Sungguh jawaban DT sangat mengejutkan sekaligus menyakitkan. "Islam itu masalah. Dan komunitas Muslim itu berbahaya", kata DT saat itu.
Mendengar itu saya cukup tersinggung. Keberadaam saya di Amerika dalam masa hampir 20 tahun saya berusaha membuktikan bahwa Islam dan Muslim itu adalah bagian integral dari Amerika. Saya berjuang menjadikan Islam sebagai agama kontributor kebaikan bagi Amerika. Memperjuangkan dengan segala risikonya untuk menjadikan Amerika dan Islam tidak berada di posisi berseberangan.
Sejak kedatangan saya ke negara ini dan menjadi penduduk tetap (permanent resident) salah satu kegiatan prioritas utama saya adalah membangun komunikasi dan kerja sama dengan semua pemeluk agama, termasuk komunitas Yahudi. Lalu di mana letak masalahnya Islam dan bahayanya komunitas Muslim?
Kebetulan saya dekat dengan seseorang di kalangan Hollywood, raja hip hop (hip hop mogul), Russel Simmons. Mantan suami Kimmora Lee ini adalah seorang bisnisman yang juga aktivis. Ia juga sering kali tampil membela hak-hak minoritas yang termarjinalkan, termasik warga hitam, Hispanic dan Muslim.
Saya meminta beliau untuk mencoba mengatur pertemuan dengan Donald Trump. Ternyata dia juga mendengar wawancara itu dan gerah dengannya. Maka dengan senang hati dia menghubungi kantor DT yang ternyata sangat senang akan ditemui oleh seorang Imam.
Tibalah hari H-nya pertemuan itu.
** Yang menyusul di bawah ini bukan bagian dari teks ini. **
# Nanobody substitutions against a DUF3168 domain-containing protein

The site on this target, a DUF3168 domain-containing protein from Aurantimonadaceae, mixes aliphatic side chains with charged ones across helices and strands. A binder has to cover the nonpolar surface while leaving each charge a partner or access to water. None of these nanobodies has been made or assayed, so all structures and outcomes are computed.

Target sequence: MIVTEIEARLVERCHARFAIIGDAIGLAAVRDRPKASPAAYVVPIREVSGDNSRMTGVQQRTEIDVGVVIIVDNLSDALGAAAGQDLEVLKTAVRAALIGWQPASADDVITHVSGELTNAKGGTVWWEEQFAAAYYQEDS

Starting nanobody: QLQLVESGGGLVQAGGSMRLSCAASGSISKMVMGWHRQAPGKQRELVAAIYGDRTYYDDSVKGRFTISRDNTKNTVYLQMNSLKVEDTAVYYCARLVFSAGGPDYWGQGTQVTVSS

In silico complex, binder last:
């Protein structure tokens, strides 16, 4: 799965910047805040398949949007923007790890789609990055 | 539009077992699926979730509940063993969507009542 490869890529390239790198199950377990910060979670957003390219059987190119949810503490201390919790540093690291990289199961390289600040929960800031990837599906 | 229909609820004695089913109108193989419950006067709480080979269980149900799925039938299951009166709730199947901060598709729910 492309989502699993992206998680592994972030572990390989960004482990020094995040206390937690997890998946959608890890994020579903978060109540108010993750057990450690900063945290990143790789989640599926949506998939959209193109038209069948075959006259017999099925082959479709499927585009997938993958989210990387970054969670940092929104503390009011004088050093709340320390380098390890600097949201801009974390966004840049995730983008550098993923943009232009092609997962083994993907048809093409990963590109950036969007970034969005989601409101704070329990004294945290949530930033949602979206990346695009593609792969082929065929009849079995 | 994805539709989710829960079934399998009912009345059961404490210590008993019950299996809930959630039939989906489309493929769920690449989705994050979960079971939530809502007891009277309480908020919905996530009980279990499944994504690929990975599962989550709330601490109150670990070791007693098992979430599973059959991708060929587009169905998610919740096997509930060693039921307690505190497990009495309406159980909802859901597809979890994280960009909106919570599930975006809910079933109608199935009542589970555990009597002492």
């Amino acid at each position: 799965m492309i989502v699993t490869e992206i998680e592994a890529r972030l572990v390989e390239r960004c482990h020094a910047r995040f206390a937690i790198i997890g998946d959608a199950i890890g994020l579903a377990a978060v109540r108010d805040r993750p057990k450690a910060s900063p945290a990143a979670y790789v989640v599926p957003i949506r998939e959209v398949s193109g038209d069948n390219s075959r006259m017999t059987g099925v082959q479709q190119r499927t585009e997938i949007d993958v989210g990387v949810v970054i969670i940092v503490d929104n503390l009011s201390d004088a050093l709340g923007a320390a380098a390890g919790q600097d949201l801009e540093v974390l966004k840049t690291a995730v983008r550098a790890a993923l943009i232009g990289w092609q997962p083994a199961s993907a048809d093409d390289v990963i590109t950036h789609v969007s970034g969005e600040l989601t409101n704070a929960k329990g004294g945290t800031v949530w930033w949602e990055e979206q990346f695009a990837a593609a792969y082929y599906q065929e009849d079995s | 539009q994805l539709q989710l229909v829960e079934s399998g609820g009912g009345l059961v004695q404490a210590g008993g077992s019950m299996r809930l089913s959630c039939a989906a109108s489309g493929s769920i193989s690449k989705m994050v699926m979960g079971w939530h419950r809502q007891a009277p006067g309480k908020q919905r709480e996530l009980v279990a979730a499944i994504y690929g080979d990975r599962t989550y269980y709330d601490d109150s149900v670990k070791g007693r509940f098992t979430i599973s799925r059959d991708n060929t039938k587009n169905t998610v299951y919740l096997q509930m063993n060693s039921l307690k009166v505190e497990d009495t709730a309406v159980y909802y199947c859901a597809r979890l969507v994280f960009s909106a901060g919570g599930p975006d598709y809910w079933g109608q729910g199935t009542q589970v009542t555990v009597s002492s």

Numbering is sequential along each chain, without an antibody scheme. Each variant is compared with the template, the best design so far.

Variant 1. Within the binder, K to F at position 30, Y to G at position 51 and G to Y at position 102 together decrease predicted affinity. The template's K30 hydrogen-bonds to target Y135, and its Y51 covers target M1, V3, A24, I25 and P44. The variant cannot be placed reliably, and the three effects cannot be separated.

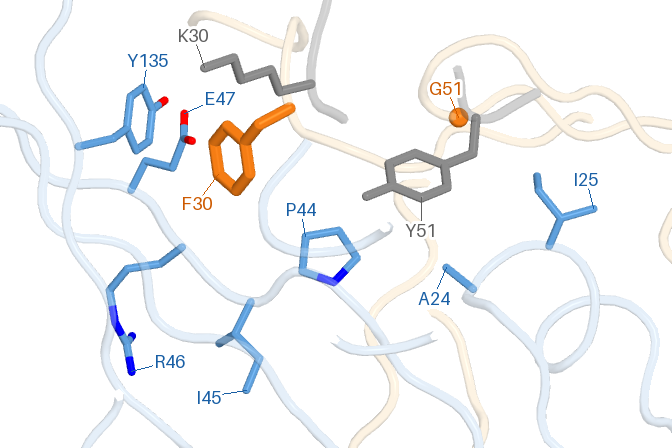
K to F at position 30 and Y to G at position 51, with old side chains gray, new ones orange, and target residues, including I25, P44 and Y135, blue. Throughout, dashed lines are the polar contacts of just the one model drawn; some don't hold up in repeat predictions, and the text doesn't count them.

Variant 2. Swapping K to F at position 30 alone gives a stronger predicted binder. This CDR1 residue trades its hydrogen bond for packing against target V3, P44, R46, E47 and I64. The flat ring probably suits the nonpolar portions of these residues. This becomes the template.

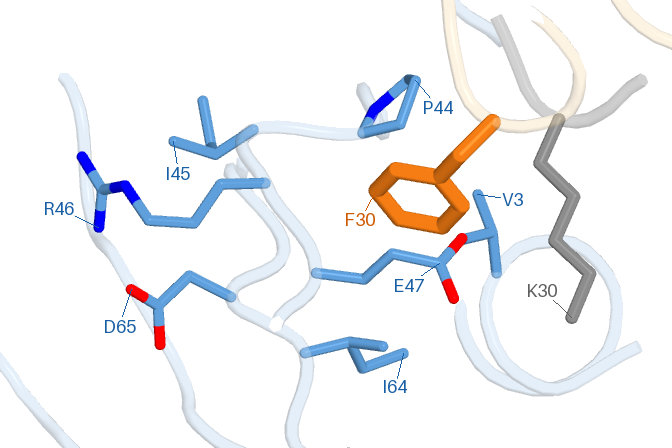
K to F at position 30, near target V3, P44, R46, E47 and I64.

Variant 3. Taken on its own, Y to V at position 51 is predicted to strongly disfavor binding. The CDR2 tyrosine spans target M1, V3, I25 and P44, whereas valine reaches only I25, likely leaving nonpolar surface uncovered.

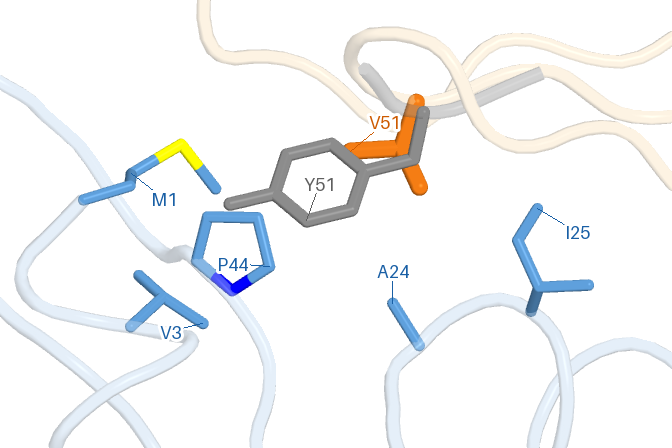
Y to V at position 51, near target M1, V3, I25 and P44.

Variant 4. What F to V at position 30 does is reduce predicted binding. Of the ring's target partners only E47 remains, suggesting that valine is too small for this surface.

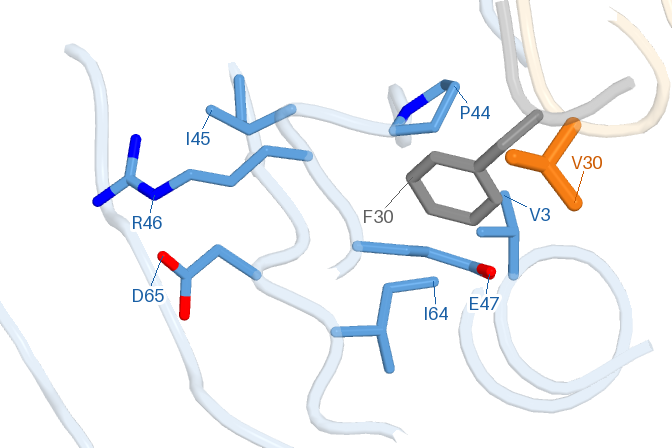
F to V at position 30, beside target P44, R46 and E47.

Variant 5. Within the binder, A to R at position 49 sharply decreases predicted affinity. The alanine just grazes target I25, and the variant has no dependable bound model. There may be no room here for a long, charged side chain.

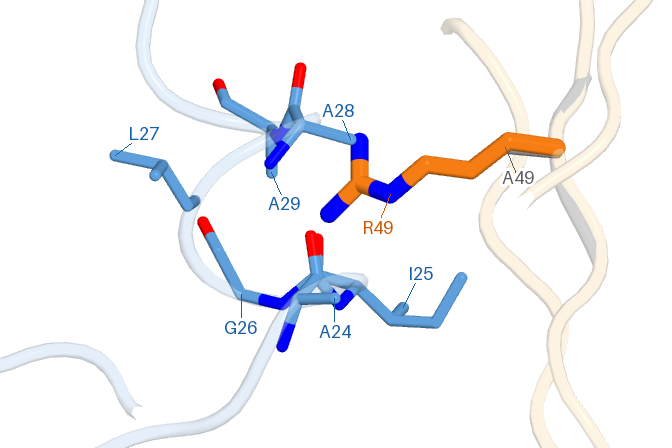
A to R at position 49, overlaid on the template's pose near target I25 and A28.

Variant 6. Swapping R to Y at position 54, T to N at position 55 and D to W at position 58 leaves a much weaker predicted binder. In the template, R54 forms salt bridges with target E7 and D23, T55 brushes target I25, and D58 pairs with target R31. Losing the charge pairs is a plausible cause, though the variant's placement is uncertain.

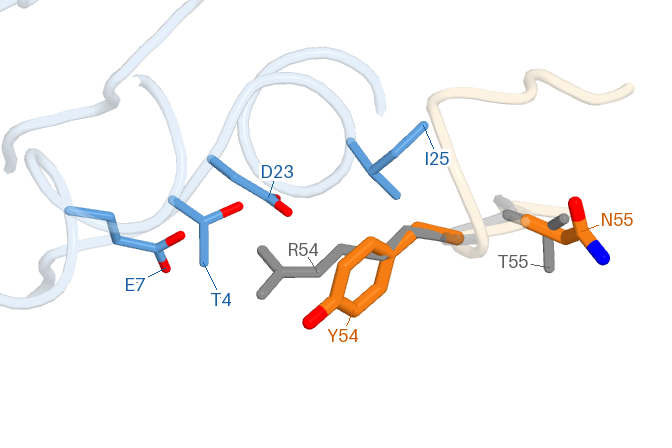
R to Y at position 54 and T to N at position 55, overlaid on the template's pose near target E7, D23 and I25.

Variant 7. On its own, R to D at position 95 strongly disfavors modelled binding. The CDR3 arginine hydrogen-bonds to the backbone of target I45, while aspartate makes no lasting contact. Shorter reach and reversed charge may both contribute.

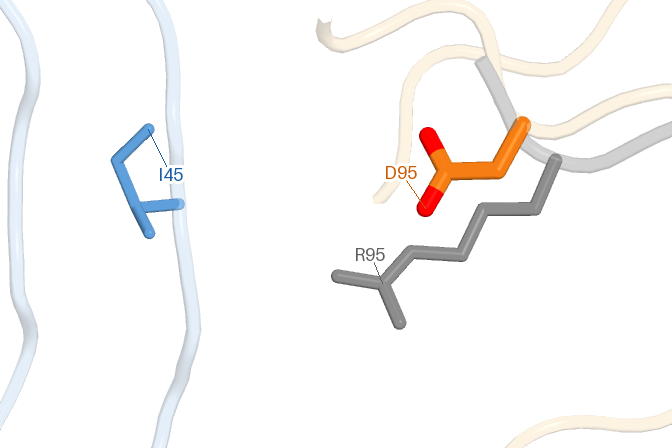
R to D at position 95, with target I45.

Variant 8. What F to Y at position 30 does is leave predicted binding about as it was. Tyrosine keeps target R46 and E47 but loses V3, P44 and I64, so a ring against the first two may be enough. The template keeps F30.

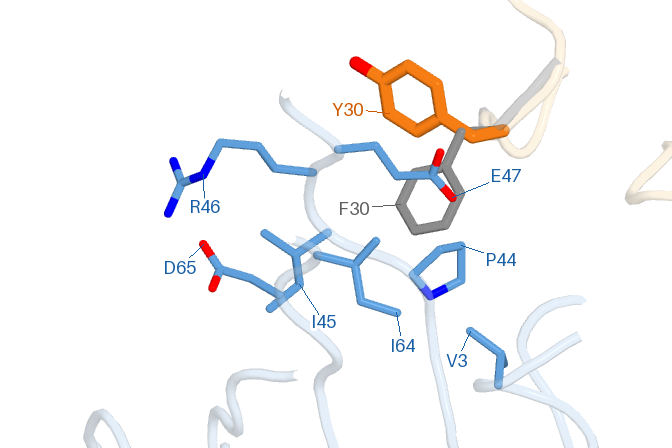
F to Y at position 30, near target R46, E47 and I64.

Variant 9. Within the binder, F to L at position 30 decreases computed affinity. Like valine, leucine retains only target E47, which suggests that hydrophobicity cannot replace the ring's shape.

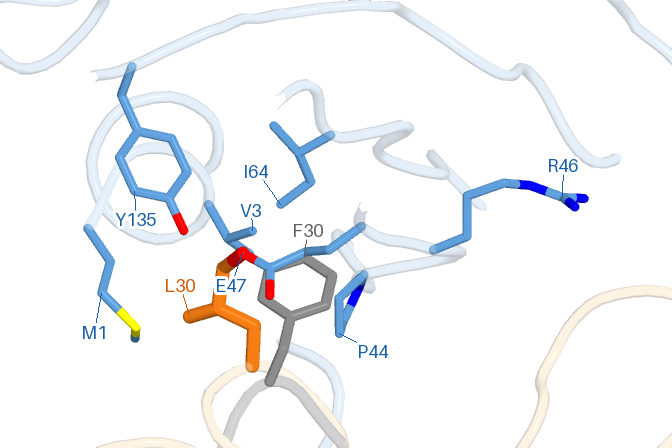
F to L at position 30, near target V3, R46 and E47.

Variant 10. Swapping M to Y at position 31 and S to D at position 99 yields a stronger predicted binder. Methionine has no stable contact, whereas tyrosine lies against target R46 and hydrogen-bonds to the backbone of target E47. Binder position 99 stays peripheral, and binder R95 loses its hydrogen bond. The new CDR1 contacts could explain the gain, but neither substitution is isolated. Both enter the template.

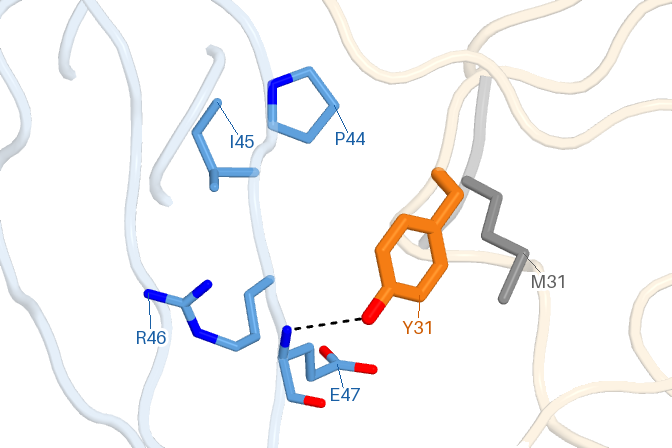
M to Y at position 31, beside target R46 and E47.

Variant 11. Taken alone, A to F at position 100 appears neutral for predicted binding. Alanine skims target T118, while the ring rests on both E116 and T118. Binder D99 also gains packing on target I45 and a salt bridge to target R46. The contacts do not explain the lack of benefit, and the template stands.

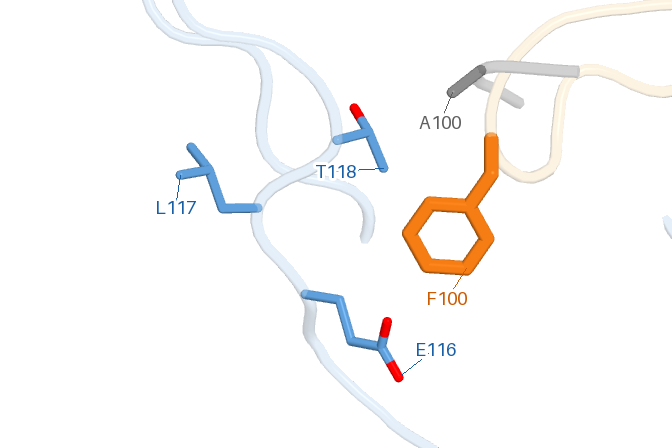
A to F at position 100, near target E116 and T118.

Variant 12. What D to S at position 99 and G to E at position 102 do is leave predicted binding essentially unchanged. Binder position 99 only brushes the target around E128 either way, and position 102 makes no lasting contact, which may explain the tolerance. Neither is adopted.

Selain Russel Simmons dan saya juga hadir bersama seorang Rabbi Yahudi berpengaruh yang juga selalu membela Islam, Rabbi Marc Scheneier.
Setiba di kantor DT, Trump Tower, di kawasan 5th Avenue, kami bertiga disambut oleh DT di depan lift. Dengan ramah menyambut dua teman saya. Yapi masih melongok ke depan mencari-cari sesuatu atau seseorang. Ketika ditanya oleh Russel apa gerangan yang dicari, dijawabnya: "Where is the Imam"?
Russell kemudian menunjuk ke bawah karena memang saya rendah. DT kemudian baru menengok ke bawah dan mengulurkan tangan untuk berjabat tangan sambil tertawa terpingkal-pingkal.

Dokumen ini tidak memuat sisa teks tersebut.